Load up on these delicious sources to boost your intake of Polyunsaturated Fat:

Coldwater fish

Fatty fish



Flaxseed oil


Canola oil

Ever wondered why Fish Oil is such an important supplement staple? Yep, it's to boost the all-important intake of Omega 3s and Omega 6s, which are found in abundance in Polyunsaturated Fats!

Not only are they an incredible, natural anti-inflammatory, they've also been found to lower triglycerides and reduce blood pressure, two incredibly important health factors to keep in mind when maintaining a well-balanced diet!
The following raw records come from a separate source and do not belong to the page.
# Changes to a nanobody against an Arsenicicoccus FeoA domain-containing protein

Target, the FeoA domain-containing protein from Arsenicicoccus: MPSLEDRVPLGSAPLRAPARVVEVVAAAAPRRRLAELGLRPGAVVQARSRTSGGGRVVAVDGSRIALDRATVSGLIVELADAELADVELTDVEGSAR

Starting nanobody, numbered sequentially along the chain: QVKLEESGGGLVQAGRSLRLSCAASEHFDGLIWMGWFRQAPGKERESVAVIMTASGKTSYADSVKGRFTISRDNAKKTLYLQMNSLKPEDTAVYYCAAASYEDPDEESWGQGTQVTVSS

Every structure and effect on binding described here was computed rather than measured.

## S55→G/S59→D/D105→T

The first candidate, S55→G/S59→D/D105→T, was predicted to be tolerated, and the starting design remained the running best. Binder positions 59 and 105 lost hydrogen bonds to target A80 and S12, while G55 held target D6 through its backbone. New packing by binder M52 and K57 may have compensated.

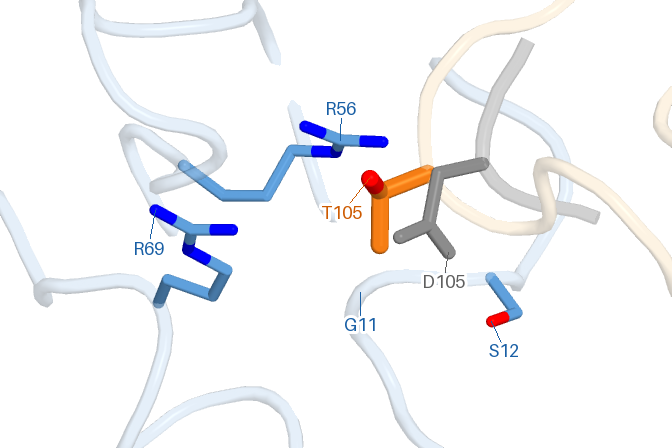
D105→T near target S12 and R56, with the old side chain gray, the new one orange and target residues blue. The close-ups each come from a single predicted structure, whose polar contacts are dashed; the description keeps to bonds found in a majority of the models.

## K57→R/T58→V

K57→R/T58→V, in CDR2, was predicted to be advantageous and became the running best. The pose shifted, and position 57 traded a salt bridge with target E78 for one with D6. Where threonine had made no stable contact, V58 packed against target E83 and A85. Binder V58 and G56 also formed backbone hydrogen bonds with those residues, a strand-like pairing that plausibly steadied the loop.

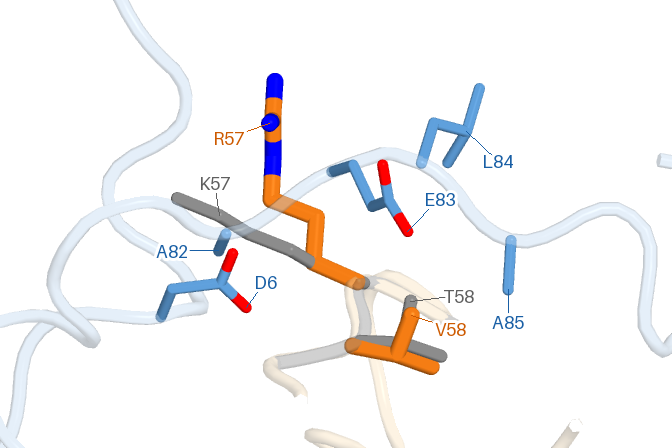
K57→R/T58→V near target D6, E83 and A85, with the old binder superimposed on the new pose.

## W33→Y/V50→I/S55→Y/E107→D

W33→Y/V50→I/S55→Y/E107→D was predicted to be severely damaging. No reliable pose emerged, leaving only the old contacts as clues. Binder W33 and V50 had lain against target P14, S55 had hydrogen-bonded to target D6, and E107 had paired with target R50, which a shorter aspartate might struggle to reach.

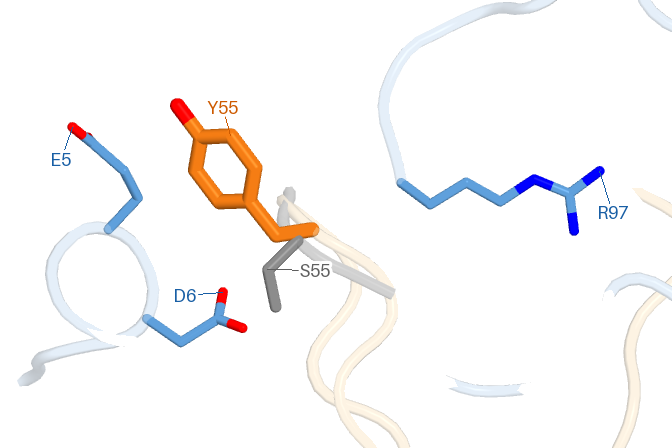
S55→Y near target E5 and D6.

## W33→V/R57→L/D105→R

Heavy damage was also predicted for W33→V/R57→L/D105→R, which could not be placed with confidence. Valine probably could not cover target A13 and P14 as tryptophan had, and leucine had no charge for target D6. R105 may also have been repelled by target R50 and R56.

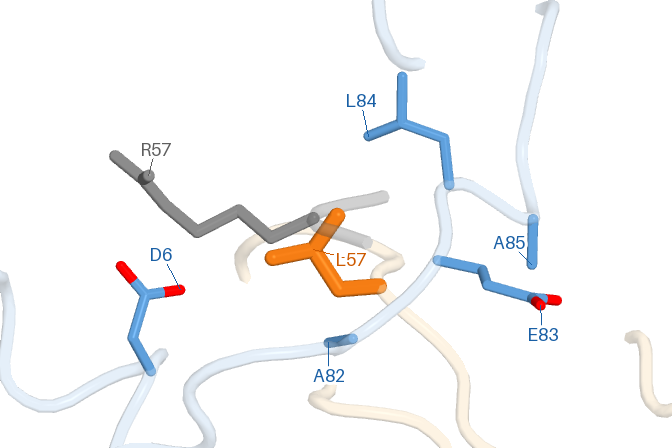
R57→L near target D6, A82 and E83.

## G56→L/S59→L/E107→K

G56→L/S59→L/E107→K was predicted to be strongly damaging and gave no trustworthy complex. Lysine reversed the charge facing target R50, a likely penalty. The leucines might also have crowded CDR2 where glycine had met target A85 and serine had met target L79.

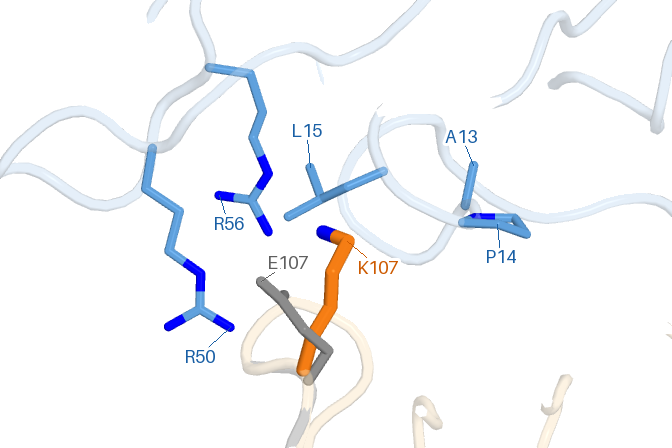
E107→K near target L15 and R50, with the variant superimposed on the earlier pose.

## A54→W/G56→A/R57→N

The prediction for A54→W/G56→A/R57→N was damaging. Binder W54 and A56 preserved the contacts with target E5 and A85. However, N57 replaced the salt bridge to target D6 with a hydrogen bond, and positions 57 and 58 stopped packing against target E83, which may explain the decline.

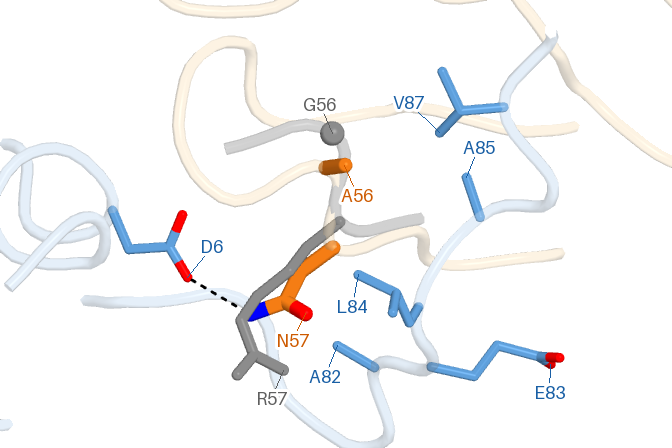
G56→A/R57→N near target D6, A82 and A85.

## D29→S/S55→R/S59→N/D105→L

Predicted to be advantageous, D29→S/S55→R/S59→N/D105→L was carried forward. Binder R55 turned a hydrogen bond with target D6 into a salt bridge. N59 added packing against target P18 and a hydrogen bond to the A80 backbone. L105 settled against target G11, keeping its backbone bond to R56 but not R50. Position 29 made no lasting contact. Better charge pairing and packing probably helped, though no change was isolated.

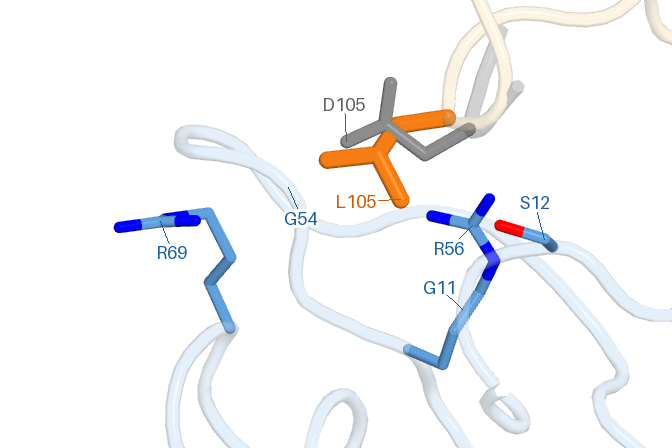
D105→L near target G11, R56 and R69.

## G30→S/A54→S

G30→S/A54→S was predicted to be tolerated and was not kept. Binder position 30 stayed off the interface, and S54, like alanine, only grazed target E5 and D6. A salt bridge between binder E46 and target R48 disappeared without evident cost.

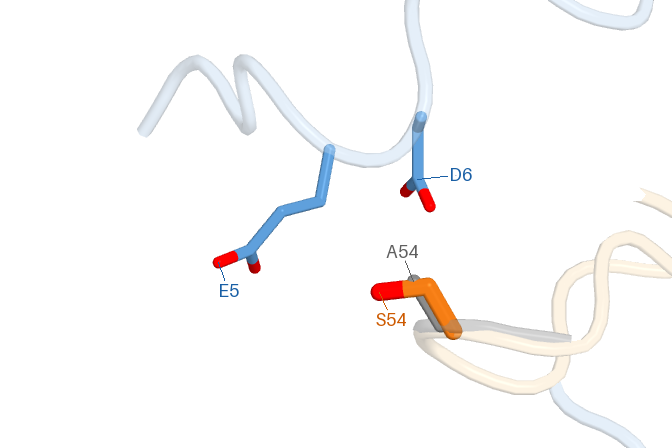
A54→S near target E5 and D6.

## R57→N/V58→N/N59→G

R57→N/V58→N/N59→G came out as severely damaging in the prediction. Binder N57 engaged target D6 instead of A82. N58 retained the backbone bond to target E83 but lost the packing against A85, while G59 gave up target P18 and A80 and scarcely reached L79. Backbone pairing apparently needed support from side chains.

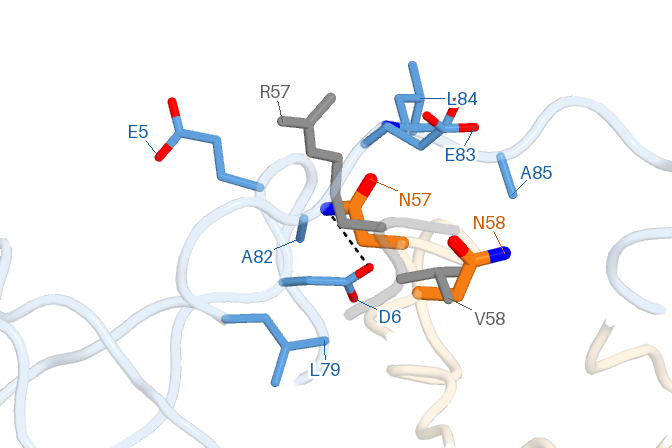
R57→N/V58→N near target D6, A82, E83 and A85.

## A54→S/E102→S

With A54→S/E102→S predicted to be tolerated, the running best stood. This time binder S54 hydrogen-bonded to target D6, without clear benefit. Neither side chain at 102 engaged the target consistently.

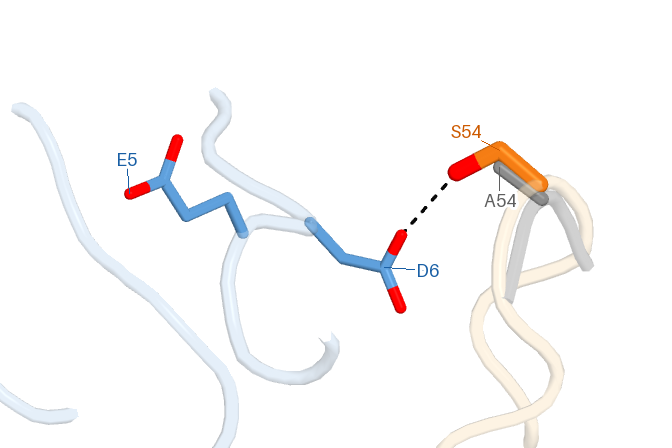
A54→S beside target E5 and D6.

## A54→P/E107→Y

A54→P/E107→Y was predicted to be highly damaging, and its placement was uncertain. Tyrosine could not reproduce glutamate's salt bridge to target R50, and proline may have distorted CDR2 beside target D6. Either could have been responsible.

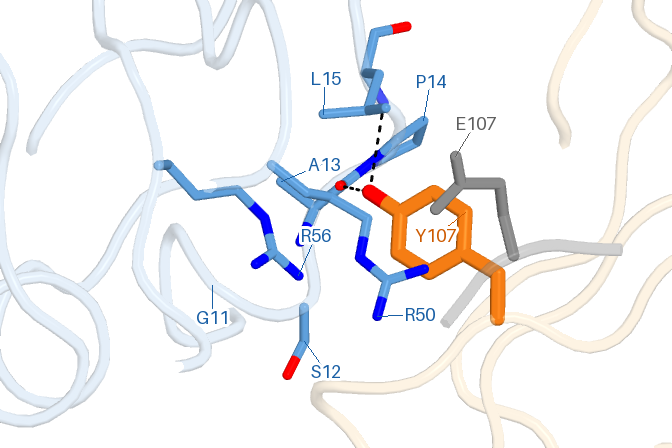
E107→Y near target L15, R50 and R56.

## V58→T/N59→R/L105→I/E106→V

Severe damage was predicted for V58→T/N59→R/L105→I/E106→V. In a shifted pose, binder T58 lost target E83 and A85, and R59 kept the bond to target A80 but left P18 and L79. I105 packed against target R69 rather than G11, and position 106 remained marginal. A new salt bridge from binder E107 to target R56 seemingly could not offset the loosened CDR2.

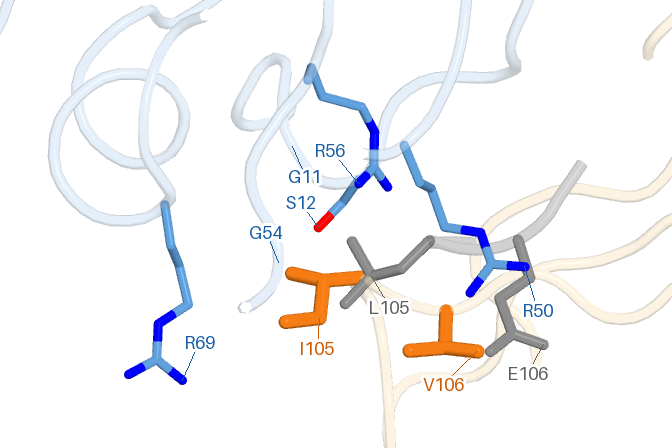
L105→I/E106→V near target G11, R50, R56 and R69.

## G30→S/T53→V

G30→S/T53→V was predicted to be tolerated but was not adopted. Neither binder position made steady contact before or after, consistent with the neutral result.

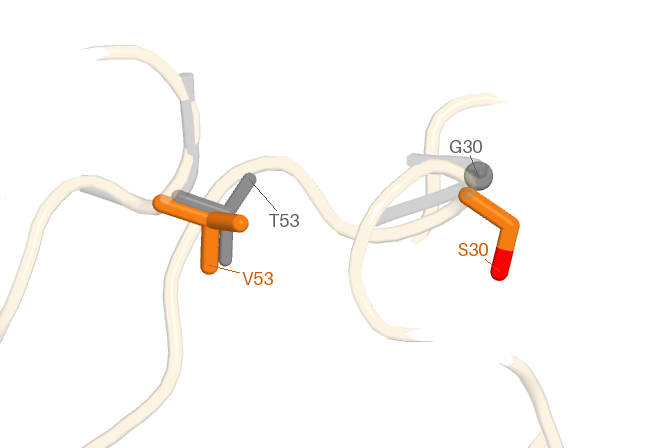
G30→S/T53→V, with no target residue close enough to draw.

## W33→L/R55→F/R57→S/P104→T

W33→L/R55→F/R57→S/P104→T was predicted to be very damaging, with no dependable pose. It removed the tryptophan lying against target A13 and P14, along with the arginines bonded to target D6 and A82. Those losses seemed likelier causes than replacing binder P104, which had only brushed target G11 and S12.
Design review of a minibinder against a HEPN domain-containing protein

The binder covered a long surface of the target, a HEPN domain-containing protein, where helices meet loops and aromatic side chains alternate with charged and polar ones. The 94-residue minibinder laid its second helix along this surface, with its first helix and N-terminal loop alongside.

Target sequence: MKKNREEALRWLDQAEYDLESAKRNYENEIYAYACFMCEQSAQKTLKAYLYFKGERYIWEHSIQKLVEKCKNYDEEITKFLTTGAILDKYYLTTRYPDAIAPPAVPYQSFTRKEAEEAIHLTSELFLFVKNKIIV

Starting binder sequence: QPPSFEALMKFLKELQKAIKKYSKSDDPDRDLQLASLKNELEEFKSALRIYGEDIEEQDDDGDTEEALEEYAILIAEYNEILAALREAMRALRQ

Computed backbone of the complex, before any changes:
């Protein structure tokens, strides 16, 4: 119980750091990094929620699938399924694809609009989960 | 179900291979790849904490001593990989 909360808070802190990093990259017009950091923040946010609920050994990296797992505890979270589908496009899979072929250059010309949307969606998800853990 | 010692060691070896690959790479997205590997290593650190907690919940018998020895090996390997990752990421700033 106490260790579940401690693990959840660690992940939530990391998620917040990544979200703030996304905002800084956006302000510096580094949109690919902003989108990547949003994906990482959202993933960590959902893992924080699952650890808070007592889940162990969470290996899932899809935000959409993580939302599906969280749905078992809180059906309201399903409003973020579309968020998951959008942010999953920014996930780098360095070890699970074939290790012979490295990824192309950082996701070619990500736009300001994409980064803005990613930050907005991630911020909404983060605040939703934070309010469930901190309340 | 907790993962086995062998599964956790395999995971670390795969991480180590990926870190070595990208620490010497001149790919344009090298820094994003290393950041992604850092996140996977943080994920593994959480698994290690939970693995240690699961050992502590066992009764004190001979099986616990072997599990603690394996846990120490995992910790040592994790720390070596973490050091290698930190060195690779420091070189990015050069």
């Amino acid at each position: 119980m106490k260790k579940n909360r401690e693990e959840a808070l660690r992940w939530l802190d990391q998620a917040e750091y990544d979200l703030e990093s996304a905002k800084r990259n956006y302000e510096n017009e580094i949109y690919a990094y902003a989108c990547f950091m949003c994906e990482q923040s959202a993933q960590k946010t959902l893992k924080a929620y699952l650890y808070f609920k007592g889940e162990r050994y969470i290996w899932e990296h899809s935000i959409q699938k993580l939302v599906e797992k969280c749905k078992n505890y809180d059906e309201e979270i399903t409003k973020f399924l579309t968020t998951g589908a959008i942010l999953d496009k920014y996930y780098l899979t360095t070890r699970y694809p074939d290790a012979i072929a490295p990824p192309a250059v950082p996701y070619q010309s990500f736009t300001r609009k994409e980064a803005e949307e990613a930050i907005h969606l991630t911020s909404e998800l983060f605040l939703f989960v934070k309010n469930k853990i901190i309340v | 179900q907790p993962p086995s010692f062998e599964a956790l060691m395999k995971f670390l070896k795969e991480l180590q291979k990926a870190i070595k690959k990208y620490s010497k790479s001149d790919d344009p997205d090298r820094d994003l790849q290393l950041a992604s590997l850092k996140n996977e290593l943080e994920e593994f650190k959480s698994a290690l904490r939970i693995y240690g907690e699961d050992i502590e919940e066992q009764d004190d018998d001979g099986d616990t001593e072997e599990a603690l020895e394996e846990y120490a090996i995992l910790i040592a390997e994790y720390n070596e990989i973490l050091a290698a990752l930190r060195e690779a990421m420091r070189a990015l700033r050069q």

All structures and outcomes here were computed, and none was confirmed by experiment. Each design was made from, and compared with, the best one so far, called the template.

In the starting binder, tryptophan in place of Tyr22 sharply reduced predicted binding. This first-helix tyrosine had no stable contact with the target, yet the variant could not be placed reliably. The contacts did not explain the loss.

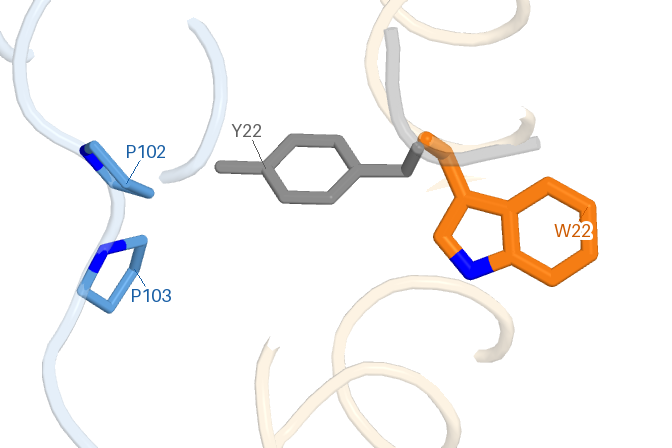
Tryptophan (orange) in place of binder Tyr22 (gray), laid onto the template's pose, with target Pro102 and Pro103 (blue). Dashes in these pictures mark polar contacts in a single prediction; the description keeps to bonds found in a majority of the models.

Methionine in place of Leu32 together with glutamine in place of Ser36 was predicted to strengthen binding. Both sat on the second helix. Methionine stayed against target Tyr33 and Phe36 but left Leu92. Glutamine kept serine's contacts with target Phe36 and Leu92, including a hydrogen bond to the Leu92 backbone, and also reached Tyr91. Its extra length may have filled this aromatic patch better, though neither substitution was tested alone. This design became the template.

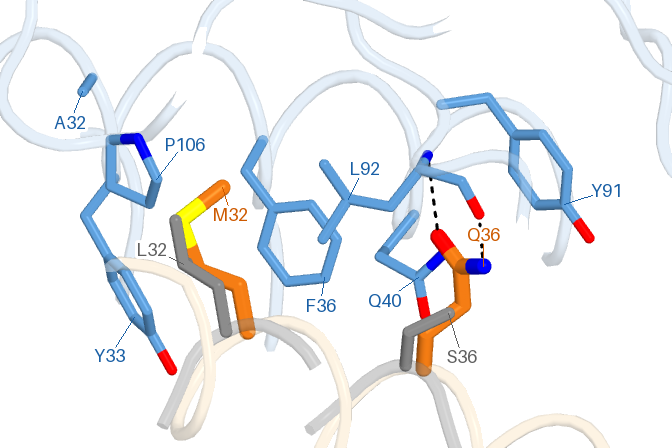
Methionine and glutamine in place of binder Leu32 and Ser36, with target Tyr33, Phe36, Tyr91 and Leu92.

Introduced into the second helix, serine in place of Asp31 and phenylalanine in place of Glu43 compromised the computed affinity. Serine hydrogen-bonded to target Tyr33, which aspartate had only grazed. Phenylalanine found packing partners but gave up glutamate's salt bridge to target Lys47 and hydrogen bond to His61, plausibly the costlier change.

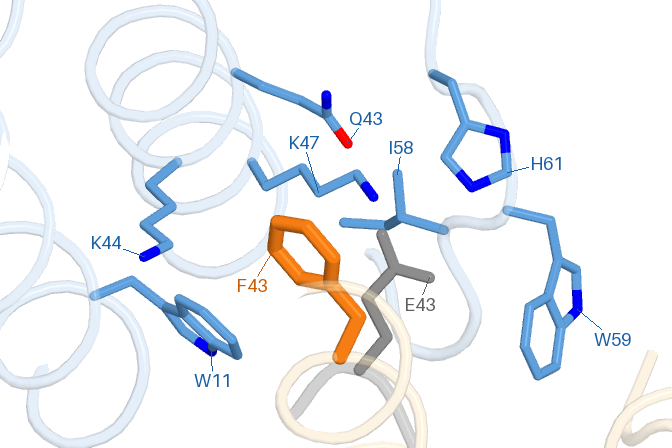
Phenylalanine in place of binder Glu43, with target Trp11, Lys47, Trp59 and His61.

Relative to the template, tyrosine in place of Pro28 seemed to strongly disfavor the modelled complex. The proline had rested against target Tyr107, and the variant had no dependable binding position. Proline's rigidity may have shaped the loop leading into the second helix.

While Polyunsaturated fats are great for lowering unhealthy cholesterol levels, the flipside is that in excess, Polyunsaturated fats may also lower the good kind of cholesterol. Fortunately, it's nothing major to worry about, and you'd have to be eating a SERIOUSLY large amount of almonds and peanuts (while consuming next to no saturated fats and monounsaturated fats) for this effect to kick in, so just keep it in the back of your mind!

Saturated Fat

Ahhh... sweet, delicious saturated fat.

While the research is in, and the controversy/stigma over saturated fat may have been a tad overhyped, it's still best to consume in moderation.

As with all fats, moderation is key, and eliminating saturated fat completely from your diet is far from a good idea! The problem is that in the past, saturated fats have been lumped in with trans fats, as the "bad guys" for causing obesity, heart disease and cardiovascular problems. While new studies are finding that the true culprits are actually trans fats and SUGAR, we're now seeing lots of research popping up on the health BENEFITS of consuming a healthy dose of saturated fat daily.

Here are some great sources of saturated fat to include in your meal plan:

Fatty meat

Organic grass-fed butter

Full-fat cream

Coconut oil and cream

Saturated fats are crucial to maintaining healthy cholesterol levels in the body, and therefore, hormone levels. Saturated fats also benefit your lungs, heart, brain, nerves, and liver, but only when consumed in moderation!

Try including a fatty meat source such as high-fat mince or lamb into your weekly meal plan, and never be afraid to cook with coconut oil to get those all-important saturated fats on the map, but under control.

So how much fat SHOULD you be eating per day?

The answer is that everybody is different. However, we wouldn't recommend consuming any less than 20% of your daily calorie intake from fat, as these low levels have been linked to various health and mood problems! Instead, balance your fat and carb intake in a manner that best suits you, your favourite foods, and your body composition. While some will respond best to 35%-40% of their daily intake from healthy fats, others will respond better to only 20%-25%.

Don't forget; fat is very calorie-dense (twice the calories of carbs and protein per gram), so make sure to track your macros when making room for some extra fatty goodness!